Tàpies ne s’est jamais contenté d’expériences picturales artistiques stricto sensu. « Si je peins comme je peins, c’est d’abord parce que je suis catalan. Mais, comme tant d’autres, je suis atteint par le drame politique de l’Espagne tout entière » (…) « Je veux inscrire dans ma peinture toutes les difficultés de mon pays, même si je dois déplaire: la souffrance, les expériences douloureuses, la prison, un geste de révolte. L’art doit vivre la vérité. » C’est pourquoi le métier de Tapiès privilégie les griffures, les lacérations, les incisions, les brisures et les violences comme on n’en trouve que sur les champs de bataille. Et pourquoi ces oeuvres appellent une gamme de signes tels que des croix, des cercles, des graffitis. Ces blessures évoquent des symboles ou des références plus ou moins historiques ou ésotériques, qui renvoient toujours à quelques images de l’imaginaire humain.

La guerre civile et Guernica hantent les artistes tels que Picasso, Miró et Tàpies. Que peut un peintre armé de ses seules toiles et peu expert dans la maniement de la Kalachnikov? Plusieurs réponses sont possibles, évidemment, mais il semble que la plus satisfaisante serait de soulager sa conscience, sans penser à la portée utile du choix effectué.
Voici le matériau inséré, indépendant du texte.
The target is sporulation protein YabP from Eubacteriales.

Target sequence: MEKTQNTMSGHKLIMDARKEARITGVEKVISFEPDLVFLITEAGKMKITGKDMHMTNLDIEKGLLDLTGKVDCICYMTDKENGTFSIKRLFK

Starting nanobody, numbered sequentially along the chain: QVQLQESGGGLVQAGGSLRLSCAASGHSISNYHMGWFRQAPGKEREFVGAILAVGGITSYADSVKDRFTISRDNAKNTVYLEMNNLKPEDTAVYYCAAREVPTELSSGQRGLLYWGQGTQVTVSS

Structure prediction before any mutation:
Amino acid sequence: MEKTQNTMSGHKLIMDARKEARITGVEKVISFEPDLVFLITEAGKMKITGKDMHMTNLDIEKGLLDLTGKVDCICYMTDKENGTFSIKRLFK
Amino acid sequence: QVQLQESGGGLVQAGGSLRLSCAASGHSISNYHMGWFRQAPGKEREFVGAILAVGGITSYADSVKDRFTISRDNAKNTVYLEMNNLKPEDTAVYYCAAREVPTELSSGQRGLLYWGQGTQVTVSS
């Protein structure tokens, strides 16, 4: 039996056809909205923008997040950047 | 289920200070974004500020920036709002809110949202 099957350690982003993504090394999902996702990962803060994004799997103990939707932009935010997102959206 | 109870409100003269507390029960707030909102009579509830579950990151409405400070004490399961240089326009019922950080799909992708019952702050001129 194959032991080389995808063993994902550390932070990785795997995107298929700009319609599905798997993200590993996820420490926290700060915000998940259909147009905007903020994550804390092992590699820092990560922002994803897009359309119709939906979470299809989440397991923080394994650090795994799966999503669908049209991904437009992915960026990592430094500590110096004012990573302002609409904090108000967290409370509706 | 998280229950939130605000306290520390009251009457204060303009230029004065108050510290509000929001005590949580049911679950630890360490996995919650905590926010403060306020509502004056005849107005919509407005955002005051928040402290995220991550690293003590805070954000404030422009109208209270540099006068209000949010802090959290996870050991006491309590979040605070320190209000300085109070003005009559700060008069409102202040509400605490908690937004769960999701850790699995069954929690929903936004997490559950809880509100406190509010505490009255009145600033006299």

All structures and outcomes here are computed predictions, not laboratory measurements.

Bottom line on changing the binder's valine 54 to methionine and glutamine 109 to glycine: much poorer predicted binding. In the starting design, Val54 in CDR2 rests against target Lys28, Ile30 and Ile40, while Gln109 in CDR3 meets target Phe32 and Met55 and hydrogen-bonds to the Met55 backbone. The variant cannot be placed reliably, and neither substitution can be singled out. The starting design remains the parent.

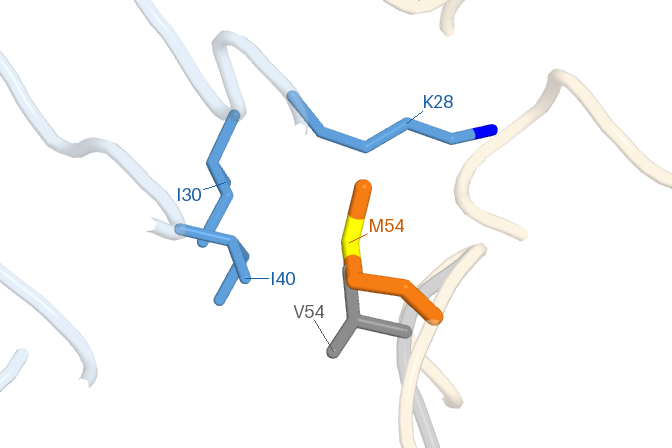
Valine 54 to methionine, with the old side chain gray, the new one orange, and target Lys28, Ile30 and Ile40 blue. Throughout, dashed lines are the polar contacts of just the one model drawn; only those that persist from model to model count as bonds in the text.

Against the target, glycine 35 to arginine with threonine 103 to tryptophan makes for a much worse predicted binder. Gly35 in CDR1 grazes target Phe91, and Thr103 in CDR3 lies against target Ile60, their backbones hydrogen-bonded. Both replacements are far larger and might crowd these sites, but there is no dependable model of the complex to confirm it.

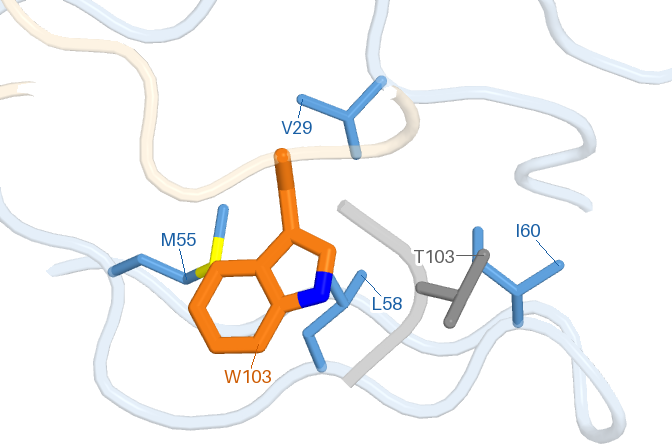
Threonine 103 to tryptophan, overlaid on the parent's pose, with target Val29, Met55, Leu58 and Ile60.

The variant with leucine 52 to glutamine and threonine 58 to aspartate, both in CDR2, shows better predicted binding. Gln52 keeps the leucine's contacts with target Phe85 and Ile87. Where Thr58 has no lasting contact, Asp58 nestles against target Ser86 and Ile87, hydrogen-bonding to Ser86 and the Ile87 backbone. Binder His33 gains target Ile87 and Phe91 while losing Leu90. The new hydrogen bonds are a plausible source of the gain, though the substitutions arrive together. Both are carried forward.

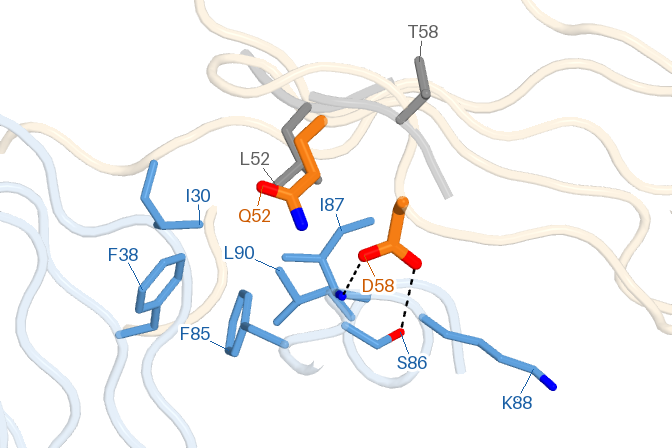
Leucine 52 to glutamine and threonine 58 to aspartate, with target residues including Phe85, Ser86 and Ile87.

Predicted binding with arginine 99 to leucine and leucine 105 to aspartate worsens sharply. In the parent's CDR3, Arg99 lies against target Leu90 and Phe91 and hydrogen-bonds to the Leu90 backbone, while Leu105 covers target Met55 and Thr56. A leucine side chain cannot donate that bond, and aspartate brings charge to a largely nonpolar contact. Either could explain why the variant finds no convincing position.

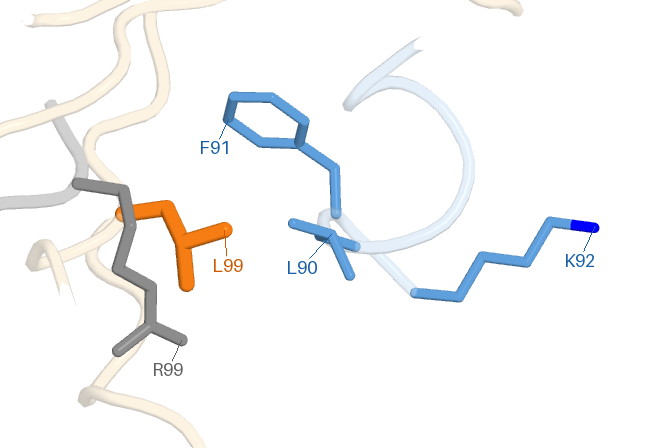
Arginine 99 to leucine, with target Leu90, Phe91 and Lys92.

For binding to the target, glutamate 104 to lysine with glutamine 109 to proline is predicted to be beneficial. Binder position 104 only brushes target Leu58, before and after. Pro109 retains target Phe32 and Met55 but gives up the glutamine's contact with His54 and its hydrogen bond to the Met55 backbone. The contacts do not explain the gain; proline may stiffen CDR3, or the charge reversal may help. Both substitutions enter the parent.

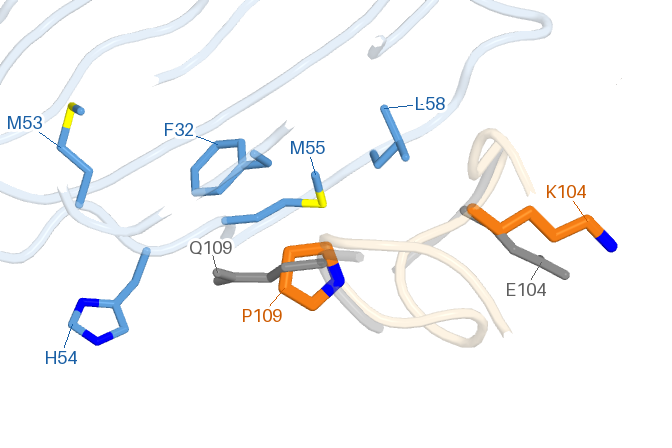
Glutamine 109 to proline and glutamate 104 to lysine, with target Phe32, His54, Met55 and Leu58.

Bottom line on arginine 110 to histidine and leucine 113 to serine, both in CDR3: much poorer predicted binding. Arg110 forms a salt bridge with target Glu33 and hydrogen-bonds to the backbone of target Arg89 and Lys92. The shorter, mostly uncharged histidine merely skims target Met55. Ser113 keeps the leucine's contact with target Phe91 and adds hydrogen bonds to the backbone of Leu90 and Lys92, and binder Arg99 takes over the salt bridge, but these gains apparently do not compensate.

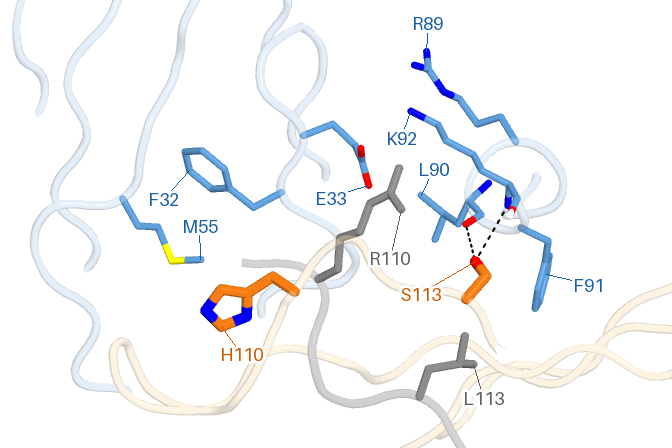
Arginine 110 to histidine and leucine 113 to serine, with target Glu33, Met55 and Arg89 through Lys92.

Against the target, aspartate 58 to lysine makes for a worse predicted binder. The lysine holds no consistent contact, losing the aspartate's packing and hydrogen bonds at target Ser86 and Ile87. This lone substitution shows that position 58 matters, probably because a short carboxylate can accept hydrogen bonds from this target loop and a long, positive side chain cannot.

Pour Antoni Tàpies, « Quand les formes ne sont pas capables d’agresser la société qui les reçoit, de la déranger, de l’inciter à la réflexion, de lui dévoiler son propre retard, quand elles ne sont pas en rupture, il n’y a pas d’art authentique ».

Antoni Tàpies, vue de l’atelier, 1966 © Photo Ralph Herrmanns


Antoni Tàpies, La pratique de l’Art
Bozar – Palais des Beaux-Arts
Rue Ravenstein, 23
1000 Bruxelles
Du 15 septembre 2023 au 7 janvier 2024
https://www.bozar.be/fr/calendrier/antoni-tapies-la-pratique-de-lart

Exposition organisée par le Museo Nacional Centro de Arte Reina Sofía, Madrid, en collaboration avec Bozar et la Fundació Antoni Tàpies. Dans le cadre de la présidence espagnole du Conseil de l’UE, et à l’occasion du centenaire de la naissance d’Antoni Tàpies.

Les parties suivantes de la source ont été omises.